Versions
- Escutcheon-only version
- Armiger: Commissioner for the British Indian Ocean Territory Monarch of the British Indian Ocean Territory
- Adopted: 1990
- Crest: In a Naval crown argent, a tower gules, masonry and cross sable. On the battlements thereof a staff, thereon flying to the sinister the territory's flag proper.
- Shield: Azure issuant from a water barry wavy in base proper a Palm tree surmounted by St. Edward's Crown also proper and a sun in splendour in the canton Or; In chief the Union Jack proper.
- Supporters: On the dexter a Hawksbill turtle and on the sinister a green turtle proper.
- Compartment: Sand and seashells proper.
- Motto: Limuria is in our trust
- Use: Coat of arms of the British Indian Ocean Territory

= Coat of arms of the British Indian Ocean Territory =

Regional coat of arms

The coat of arms of the British Indian Ocean Territory was granted on 4 October 1990, by Royal Order of Queen Elizabeth II on the 25th anniversary of the territory's establishment. The flag's centrepiece represents the ocean, with the Union Flag and St. Edward's Crown representing British rule of the territory. The two species of turtle supporting the centrepiece represent the local wildlife.

== Significance ==

Coat of arms of the British Indian Ocean Territory (Type 1), Basic form and seal performance of the British Indian Ocean Territory Flag.

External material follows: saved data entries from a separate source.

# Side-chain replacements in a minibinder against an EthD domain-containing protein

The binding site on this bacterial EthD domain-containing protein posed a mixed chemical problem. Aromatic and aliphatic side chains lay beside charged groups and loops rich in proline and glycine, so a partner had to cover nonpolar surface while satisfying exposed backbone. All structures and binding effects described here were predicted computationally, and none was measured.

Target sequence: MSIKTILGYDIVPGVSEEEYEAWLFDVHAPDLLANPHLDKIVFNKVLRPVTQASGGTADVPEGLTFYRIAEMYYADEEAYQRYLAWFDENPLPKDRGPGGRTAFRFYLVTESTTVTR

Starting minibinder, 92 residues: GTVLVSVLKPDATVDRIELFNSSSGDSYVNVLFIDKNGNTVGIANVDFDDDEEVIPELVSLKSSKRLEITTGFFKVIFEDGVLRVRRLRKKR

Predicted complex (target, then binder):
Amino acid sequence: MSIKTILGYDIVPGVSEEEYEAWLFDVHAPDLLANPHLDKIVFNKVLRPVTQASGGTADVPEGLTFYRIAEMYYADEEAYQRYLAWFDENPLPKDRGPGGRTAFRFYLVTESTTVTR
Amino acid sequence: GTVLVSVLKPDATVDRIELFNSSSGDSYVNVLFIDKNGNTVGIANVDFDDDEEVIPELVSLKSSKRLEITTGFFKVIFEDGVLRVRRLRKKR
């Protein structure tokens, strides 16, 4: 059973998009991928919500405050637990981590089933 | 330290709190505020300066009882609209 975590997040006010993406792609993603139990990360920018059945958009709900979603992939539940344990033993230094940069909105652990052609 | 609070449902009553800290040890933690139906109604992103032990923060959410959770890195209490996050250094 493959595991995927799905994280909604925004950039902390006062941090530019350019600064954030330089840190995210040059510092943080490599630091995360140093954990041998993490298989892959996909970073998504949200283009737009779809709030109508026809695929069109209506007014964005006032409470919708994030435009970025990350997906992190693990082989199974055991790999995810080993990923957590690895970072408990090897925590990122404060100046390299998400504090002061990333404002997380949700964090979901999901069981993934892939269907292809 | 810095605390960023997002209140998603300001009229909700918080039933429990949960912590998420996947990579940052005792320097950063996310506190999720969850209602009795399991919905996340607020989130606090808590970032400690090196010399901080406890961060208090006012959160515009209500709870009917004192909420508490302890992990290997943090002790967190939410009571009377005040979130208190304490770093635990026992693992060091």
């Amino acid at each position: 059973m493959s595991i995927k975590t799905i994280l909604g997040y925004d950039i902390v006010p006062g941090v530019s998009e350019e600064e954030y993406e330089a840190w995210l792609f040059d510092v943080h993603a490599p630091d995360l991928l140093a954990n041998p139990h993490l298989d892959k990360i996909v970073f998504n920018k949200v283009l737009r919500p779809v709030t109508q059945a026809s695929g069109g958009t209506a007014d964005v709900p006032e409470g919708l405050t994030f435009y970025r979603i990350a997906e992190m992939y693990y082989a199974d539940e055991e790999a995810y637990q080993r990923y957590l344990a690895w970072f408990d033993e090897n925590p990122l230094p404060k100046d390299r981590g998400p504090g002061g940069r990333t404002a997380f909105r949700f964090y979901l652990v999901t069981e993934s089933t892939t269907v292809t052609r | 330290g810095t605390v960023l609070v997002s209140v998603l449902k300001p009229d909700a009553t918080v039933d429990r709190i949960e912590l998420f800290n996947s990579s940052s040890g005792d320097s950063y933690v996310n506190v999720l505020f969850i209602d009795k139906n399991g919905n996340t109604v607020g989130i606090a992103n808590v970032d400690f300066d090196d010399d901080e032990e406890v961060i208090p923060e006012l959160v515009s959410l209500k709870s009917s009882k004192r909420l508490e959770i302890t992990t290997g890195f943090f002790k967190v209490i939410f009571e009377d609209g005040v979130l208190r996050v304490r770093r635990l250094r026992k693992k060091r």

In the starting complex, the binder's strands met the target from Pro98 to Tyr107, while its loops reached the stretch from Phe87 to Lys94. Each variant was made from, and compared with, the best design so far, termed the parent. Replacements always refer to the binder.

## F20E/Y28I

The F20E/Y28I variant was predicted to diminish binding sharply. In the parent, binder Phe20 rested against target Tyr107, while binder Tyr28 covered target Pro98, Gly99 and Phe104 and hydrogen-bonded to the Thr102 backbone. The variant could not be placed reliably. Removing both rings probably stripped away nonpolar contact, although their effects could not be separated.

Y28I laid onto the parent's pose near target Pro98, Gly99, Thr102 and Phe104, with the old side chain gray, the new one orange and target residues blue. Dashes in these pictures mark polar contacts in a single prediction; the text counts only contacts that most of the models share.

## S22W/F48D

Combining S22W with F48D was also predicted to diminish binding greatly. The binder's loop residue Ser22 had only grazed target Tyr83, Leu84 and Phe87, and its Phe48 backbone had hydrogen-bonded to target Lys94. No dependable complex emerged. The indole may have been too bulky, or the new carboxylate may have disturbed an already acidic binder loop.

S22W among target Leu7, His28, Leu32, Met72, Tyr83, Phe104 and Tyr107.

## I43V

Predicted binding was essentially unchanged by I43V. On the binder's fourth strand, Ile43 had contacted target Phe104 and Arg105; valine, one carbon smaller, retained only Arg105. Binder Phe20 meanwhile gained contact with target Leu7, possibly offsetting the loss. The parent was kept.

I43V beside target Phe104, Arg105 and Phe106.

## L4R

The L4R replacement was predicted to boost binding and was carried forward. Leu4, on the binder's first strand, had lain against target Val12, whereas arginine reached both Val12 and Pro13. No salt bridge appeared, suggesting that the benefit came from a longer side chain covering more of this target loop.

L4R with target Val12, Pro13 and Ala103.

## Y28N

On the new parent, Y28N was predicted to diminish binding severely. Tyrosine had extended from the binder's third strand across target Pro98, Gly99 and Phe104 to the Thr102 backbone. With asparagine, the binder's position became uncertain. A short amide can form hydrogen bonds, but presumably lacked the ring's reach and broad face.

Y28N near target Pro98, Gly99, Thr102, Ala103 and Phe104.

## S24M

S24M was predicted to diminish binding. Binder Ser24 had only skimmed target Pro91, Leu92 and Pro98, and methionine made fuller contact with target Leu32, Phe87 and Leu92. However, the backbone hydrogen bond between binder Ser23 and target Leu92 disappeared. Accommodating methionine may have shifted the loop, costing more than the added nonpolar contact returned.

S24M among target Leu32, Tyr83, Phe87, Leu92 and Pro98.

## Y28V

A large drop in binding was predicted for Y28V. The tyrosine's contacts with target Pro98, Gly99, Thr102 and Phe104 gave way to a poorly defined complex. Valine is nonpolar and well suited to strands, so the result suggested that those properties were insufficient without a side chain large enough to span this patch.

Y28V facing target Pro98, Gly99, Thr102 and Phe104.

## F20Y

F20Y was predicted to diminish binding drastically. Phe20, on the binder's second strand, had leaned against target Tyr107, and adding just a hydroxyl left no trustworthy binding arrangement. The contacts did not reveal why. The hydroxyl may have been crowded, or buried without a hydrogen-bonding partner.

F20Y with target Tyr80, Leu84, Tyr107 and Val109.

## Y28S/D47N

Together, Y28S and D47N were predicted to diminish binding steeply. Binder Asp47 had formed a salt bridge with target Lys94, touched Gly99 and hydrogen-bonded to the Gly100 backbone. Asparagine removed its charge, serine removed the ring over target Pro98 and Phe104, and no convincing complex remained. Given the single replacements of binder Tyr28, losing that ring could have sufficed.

The centrepiece of the arms, the shield, bears a palm tree and St. Edward's Crown on a base of three white wavy lines representing the ocean, a sun in splendour in the upper-left corner, and the Union Flag in a chief at the top, representing the British rule of the territory. Two sea turtles are used as supporters (a hawksbill turtle and a green turtle), representing the local native wildlife. The crest comprises a naval crown through which rises a red tower, with a crosslet loophole shaped like the Holy Cross, bearing the territory's flag; there is no helm or mantling.

Although the Union flag is present on the coat of arms, on 22 May 2025, the UK Government agreed to return the Chagos Islands to Mauritius, with the continued operation of the British Naval base at Diego Garcia. The treaty makes no mention of the coat of arms, however, as the territory will cease to be under British rule, the coat of arms will likely become obsolete.

The motto is In tutela nostra Limuria, Latin for “Limuria is in our charge/trust”. This latinised name refers to the non-existent continent of Lemuria, once believed to have sunk beneath the Indian Ocean.

The palm tree and royal crown also feature in the flag of the British Indian Ocean Territory, which was granted to the territory on the same date as the flag.

The first coin issued by the British Indian Ocean Territory Coin Ordinance, in 2008, features the coat of arms, with an image of Queen Elizabeth II on the reverse side.